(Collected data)
Start of Block

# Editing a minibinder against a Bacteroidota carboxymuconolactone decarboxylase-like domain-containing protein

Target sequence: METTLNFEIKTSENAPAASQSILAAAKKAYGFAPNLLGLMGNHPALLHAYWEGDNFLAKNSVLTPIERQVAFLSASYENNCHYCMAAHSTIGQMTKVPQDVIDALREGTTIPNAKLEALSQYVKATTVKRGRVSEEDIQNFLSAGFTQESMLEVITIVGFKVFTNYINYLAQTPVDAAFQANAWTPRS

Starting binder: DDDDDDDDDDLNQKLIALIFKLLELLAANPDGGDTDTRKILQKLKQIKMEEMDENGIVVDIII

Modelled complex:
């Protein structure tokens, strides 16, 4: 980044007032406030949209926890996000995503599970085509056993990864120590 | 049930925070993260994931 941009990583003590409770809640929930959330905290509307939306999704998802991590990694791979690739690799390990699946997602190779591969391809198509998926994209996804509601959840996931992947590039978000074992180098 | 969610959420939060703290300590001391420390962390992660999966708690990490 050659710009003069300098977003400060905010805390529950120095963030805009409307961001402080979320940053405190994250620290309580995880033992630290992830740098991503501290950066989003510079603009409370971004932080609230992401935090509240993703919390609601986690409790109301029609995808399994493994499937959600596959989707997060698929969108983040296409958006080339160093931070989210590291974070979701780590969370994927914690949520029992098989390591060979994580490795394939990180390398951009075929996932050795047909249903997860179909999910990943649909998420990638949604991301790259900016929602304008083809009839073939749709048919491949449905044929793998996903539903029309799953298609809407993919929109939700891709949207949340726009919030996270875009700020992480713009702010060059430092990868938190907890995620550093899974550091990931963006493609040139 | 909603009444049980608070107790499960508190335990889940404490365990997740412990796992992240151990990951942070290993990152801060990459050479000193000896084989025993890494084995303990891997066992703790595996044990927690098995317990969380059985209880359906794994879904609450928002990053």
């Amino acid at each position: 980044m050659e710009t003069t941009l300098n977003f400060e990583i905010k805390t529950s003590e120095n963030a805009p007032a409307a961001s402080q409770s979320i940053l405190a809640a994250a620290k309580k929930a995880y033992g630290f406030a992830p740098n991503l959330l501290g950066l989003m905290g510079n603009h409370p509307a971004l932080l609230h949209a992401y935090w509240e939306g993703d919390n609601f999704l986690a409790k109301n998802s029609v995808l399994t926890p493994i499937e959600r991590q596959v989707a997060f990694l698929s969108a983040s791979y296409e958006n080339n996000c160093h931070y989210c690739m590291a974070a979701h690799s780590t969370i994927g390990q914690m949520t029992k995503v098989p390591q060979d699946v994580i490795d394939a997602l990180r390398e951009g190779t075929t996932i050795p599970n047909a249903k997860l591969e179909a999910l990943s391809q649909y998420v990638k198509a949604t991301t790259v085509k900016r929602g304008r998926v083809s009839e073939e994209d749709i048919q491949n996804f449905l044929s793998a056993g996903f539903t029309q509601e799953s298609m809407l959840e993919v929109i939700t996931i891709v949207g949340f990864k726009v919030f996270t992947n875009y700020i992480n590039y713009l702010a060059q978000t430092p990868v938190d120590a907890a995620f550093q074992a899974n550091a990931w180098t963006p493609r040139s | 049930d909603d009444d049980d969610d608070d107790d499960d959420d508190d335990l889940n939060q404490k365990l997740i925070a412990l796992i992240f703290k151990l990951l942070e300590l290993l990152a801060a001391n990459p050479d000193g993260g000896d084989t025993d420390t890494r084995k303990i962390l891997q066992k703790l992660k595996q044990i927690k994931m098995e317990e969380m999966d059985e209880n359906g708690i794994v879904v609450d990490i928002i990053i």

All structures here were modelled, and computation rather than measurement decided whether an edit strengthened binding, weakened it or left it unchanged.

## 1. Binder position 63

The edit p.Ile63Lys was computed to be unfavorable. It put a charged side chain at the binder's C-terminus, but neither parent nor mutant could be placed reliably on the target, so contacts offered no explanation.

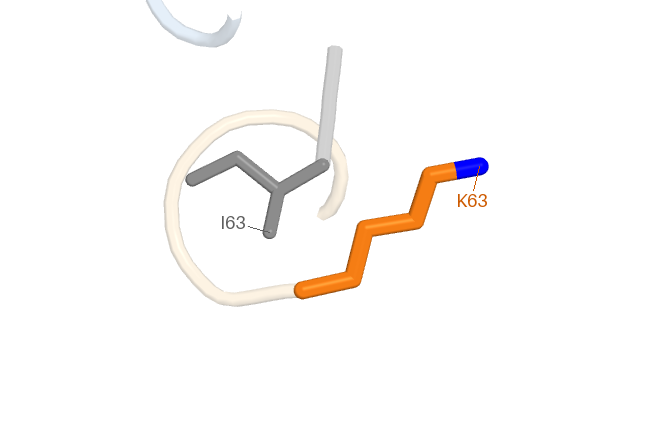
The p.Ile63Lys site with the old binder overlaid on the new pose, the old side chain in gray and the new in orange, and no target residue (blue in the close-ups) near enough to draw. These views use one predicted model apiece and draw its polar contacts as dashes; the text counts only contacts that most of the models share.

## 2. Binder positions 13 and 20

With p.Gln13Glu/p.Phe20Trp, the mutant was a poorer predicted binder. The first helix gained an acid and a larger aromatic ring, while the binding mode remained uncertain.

End of Block

**What to do:**
When you copy the data above, reproduce each line exactly and skip every image.

**Task answer:**
# Editing a minibinder against a Bacteroidota carboxymuconolactone decarboxylase-like domain-containing protein

Target sequence: METTLNFEIKTSENAPAASQSILAAAKKAYGFAPNLLGLMGNHPALLHAYWEGDNFLAKNSVLTPIERQVAFLSASYENNCHYCMAAHSTIGQMTKVPQDVIDALREGTTIPNAKLEALSQYVKATTVKRGRVSEEDIQNFLSAGFTQESMLEVITIVGFKVFTNYINYLAQTPVDAAFQANAWTPRS

Starting binder: DDDDDDDDDDLNQKLIALIFKLLELLAANPDGGDTDTRKILQKLKQIKMEEMDENGIVVDIII

Modelled complex:
């Protein structure tokens, strides 16, 4: 980044007032406030949209926890996000995503599970085509056993990864120590 | 049930925070993260994931 941009990583003590409770809640929930959330905290509307939306999704998802991590990694791979690739690799390990699946997602190779591969391809198509998926994209996804509601959840996931992947590039978000074992180098 | 969610959420939060703290300590001391420390962390992660999966708690990490 050659710009003069300098977003400060905010805390529950120095963030805009409307961001402080979320940053405190994250620290309580995880033992630290992830740098991503501290950066989003510079603009409370971004932080609230992401935090509240993703919390609601986690409790109301029609995808399994493994499937959600596959989707997060698929969108983040296409958006080339160093931070989210590291974070979701780590969370994927914690949520029992098989390591060979994580490795394939990180390398951009075929996932050795047909249903997860179909999910990943649909998420990638949604991301790259900016929602304008083809009839073939749709048919491949449905044929793998996903539903029309799953298609809407993919929109939700891709949207949340726009919030996270875009700020992480713009702010060059430092990868938190907890995620550093899974550091990931963006493609040139 | 909603009444049980608070107790499960508190335990889940404490365990997740412990796992992240151990990951942070290993990152801060990459050479000193000896084989025993890494084995303990891997066992703790595996044990927690098995317990969380059985209880359906794994879904609450928002990053």
């Amino acid at each position: 980044m050659e710009t003069t941009l300098n977003f400060e990583i905010k805390t529950s003590e120095n963030a805009p007032a409307a961001s402080q409770s979320i940053l405190a809640a994250a620290k309580k929930a995880y033992g630290f406030a992830p740098n991503l959330l501290g950066l989003m905290g510079n603009h409370p509307a971004l932080l609230h949209a992401y935090w509240e939306g993703d919390n609601f999704l986690a409790k109301n998802s029609v995808l399994t926890p493994i499937e959600r991590q596959v989707a997060f990694l698929s969108a983040s791979y296409e958006n080339n996000c160093h931070y989210c690739m590291a974070a979701h690799s780590t969370i994927g390990q914690m949520t029992k995503v098989p390591q060979d699946v994580i490795d394939a997602l990180r390398e951009g190779t075929t996932i050795p599970n047909a249903k997860l591969e179909a999910l990943s391809q649909y998420v990638k198509a949604t991301t790259v085509k900016r929602g304008r998926v083809s009839e073939e994209d749709i048919q491949n996804f449905l044929s793998a056993g996903f539903t029309q509601e799953s298609m809407l959840e993919v929109i939700t996931i891709v949207g949340f990864k726009v919030f996270t992947n875009y700020i992480n590039y713009l702010a060059q978000t430092p990868v938190d120590a907890a995620f550093q074992a899974n550091a990931w180098t963006p493609r040139s | 049930d909603d009444d049980d969610d608070d107790d499960d959420d508190d335990l889940n939060q404490k365990l997740i925070a412990l796992i992240f703290k151990l990951l942070e300590l290993l990152a801060a001391n990459p050479d000193g993260g000896d084989t025993d420390t890494r084995k303990i962390l891997q066992k703790l992660k595996q044990i927690k994931m098995e317990e969380m999966d059985e209880n359906g708690i794994v879904v609450d990490i928002i990053i």

All structures here were modelled, and computation rather than measurement decided whether an edit strengthened binding, weakened it or left it unchanged.

## 1. Binder position 63

The edit p.Ile63Lys was computed to be unfavorable. It put a charged side chain at the binder's C-terminus, but neither parent nor mutant could be placed reliably on the target, so contacts offered no explanation.

The p.Ile63Lys site with the old binder overlaid on the new pose, the old side chain in gray and the new in orange, and no target residue (blue in the close-ups) near enough to draw. These views use one predicted model apiece and draw its polar contacts as dashes; the text counts only contacts that most of the models share.

## 2. Binder positions 13 and 20

With p.Gln13Glu/p.Phe20Trp, the mutant was a poorer predicted binder. The first helix gained an acid and a larger aromatic ring, while the binding mode remained uncertain.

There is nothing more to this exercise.